Gradually a faint haze gathered in the chair. Dim, brownish fog congealed there. The chair became clouded with it; and behind that chair objects grew troubled, turbid, vague.
The ace felt inhibitions leaving him. His eyes began to blink; his half-opened mouth closed with a snap; a long, choking groan escaped his lips.
“Nom de Dieu” he gulped, and fell weakly to rubbing his arms and legs that still prickled with a numb tingling. “Mais, nom de Dieu!”
The Master, now swiftly becoming visible, stood up again, smiled, advanced toward his guest—or prisoner, if you prefer.
A moment he stood there, till every detail had grown as clear as before this astounding demonstration of his powers. Then he stretched forth his hand.
“Leclair,” said he, in a voice of deep feeling, “I know and appreciate you for a man of parts, of high courage and devotion to duty in the face of almost certain death. The manner in which you came ahead, even after all your companions had fallen—in which you boarded us, with the strong probability of death confronting you, proves you the kind of man who wins and keeps respect among fighting men.
“If you still desire my arrest and the delivery to you of this air-liner, I am at your complete disposal.
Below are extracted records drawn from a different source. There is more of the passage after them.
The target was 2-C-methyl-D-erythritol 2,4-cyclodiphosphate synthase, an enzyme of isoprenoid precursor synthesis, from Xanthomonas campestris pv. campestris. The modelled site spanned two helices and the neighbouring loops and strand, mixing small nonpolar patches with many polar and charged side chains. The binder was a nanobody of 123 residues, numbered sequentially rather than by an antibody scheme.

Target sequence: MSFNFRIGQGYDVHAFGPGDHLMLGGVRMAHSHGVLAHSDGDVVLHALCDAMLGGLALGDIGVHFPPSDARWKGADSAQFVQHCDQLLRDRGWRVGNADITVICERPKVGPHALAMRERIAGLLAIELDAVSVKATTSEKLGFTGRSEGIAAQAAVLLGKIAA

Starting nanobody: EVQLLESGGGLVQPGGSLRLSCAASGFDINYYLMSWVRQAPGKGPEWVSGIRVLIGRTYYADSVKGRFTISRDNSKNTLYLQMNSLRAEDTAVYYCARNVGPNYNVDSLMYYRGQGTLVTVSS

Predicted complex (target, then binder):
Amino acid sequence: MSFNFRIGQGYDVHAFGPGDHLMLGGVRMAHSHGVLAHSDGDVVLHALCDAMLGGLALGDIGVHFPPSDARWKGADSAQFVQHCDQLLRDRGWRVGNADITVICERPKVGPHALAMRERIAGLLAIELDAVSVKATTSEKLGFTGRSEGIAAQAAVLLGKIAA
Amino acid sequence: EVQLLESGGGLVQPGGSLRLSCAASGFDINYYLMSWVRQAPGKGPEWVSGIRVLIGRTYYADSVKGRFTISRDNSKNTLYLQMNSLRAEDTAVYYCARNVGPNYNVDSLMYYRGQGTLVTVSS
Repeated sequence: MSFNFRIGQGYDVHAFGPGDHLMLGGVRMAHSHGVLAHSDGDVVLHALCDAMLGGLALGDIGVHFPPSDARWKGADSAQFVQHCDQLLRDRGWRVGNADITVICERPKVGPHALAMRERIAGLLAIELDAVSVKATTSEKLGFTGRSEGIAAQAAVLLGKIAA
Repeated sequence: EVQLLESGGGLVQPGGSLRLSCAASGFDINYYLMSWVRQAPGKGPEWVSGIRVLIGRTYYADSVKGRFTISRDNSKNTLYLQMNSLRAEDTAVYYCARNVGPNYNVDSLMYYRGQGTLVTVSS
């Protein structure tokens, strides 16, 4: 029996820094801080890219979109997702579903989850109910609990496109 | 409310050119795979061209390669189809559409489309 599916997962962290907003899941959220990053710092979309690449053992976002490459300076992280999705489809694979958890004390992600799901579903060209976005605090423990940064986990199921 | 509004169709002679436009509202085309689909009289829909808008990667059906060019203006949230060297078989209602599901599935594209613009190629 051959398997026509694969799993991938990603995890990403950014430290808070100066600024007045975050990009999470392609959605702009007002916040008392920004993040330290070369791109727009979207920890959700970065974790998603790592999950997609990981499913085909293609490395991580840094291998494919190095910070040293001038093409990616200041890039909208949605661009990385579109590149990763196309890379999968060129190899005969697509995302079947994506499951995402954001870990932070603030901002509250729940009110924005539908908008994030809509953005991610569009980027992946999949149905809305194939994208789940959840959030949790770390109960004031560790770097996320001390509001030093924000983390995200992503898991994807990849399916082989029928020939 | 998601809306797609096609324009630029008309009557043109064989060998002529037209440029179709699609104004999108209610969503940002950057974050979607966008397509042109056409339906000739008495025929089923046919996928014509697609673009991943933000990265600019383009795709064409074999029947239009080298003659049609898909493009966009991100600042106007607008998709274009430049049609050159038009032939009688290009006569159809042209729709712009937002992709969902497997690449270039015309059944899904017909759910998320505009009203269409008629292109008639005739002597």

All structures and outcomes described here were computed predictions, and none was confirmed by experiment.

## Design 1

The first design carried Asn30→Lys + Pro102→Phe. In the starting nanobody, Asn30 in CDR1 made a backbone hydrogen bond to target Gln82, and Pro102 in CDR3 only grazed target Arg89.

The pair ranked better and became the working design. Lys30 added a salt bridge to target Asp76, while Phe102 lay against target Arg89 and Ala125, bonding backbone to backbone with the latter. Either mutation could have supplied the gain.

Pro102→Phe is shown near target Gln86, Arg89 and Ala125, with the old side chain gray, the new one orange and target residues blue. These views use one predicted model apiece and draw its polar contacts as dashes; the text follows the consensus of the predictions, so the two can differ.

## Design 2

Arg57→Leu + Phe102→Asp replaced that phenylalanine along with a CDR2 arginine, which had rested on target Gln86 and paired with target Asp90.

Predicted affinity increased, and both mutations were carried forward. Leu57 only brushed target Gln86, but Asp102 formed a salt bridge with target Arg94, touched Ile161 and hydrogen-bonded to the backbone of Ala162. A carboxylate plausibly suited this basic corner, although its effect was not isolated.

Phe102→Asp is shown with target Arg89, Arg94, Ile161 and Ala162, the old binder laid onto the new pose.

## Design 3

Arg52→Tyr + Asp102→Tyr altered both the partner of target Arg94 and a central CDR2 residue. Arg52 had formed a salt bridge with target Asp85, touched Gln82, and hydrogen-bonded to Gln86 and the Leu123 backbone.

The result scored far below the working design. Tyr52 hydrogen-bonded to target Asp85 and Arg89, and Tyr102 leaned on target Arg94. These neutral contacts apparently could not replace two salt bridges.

You have only to sign the receipt I have already written. If—” and for a moment the Master paused, while his dark eyes sought and held the other’s, “if, monsieur, you desire to become one of the Flying Legion, and to take part in the greatest adventure ever conceived by the mind of man, in the name of all the Legion I welcome you to comradeship!”
“Dieu!” choked the lieutenant, gripping the Master’s hand. “You mean that I—I—”
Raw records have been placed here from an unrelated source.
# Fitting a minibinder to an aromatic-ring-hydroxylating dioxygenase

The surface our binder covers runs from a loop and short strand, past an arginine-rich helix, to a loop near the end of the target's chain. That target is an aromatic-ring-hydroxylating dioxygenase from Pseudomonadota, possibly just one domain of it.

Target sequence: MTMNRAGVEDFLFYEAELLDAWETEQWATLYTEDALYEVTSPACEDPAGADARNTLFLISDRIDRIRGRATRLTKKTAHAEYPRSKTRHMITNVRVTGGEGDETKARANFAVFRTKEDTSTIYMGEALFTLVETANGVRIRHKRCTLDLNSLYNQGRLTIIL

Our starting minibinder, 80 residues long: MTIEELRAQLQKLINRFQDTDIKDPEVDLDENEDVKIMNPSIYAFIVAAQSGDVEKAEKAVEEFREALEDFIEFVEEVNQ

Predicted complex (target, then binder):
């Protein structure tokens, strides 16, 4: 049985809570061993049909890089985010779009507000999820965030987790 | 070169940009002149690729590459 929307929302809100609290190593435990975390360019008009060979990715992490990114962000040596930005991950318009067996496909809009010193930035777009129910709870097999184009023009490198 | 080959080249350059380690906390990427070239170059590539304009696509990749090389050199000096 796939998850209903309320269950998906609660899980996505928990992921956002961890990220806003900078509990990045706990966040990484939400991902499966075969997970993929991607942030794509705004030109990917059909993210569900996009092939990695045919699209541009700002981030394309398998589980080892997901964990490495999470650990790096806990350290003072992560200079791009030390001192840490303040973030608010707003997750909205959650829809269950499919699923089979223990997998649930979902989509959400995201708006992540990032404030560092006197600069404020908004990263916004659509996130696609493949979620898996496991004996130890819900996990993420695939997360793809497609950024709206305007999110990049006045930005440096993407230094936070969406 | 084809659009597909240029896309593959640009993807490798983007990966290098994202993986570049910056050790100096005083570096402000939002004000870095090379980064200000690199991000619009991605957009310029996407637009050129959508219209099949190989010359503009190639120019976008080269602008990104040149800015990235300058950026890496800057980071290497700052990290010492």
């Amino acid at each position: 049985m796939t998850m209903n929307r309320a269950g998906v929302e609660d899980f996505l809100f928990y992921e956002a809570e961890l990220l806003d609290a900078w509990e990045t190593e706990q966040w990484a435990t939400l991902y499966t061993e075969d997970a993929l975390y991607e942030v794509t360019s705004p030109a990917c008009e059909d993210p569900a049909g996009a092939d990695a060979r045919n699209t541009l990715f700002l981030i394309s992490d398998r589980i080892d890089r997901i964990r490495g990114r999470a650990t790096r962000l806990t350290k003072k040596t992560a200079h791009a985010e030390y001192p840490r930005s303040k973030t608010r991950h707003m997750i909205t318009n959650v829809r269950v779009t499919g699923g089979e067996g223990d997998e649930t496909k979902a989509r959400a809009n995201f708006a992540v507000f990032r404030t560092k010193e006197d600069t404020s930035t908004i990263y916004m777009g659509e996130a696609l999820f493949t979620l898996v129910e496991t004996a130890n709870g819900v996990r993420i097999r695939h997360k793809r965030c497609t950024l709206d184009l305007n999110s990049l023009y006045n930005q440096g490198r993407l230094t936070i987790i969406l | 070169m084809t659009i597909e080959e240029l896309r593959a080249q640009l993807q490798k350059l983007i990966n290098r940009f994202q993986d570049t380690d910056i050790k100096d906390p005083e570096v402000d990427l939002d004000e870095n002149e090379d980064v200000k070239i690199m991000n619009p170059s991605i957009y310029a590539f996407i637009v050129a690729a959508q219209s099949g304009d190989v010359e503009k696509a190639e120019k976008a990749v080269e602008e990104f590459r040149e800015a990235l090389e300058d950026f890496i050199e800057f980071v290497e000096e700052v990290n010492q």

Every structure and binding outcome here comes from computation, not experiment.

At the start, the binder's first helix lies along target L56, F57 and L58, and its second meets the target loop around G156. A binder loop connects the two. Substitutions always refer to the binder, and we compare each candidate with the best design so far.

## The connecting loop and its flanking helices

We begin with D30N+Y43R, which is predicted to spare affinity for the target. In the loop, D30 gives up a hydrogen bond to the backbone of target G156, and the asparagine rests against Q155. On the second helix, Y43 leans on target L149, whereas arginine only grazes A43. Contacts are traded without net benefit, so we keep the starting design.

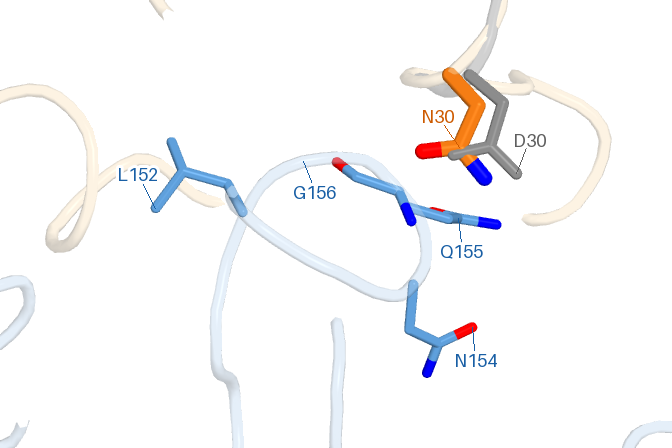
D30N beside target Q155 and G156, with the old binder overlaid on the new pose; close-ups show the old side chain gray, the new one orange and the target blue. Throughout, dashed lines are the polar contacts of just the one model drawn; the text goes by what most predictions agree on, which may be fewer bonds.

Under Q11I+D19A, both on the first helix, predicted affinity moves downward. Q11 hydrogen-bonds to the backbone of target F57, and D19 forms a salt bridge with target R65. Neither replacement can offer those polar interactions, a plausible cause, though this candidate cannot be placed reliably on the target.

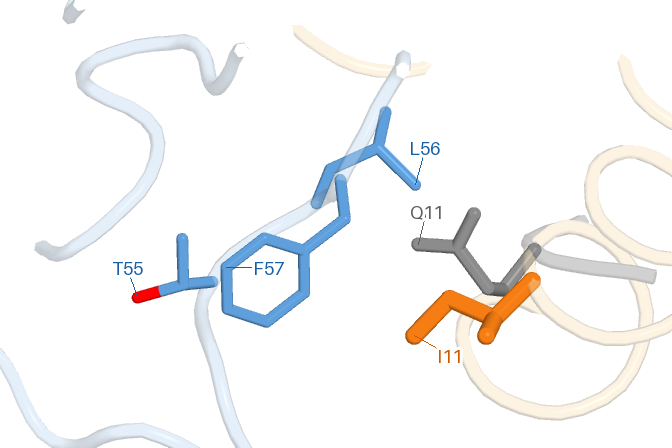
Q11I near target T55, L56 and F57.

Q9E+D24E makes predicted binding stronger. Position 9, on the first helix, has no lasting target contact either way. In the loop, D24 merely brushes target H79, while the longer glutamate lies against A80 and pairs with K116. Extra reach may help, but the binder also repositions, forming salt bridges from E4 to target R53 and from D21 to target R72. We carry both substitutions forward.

“Yes, that you can be one of us.”
“Can that be true?”
“It is!”
The Master’s right hand closed firmly on Leclair’s. The Master’s other hand went out and gripped him by the shoulder.
To his feet sprang the Frenchman. Though still shaken and trembling, he drew himself erect. His right hand loosened itself from the Master’s; it went to his aviator’s helmet in a sharp salute.
“J’y suis! J’y reste!” cried he. “Mon capitaine!”
The day passed uneventfully, at high altitudes, steadily rushing into the eye of the East. In the stillness and solitude of the upper air-lanes, Nissr roared onward, invincibly, with sun and sky above, with shining clouds piled below in swiftly retreating masses that spun away to westward.
Far below, sea-storm and rain battled over the Atlantic. Upborne on the wings of the eastward-setting wind, Nissr felt nothing of such trivialities. Twice or thrice, gaps in the cloud-veil let dim ocean appear to the watchers in the glass observation pits; and once they spied a laboring speck on the waters—a great passenger-liner, worrying toward New York in heavy weather. The doings of such, and of the world below, seemed trivial to the Legionaries as follies of dazed insects.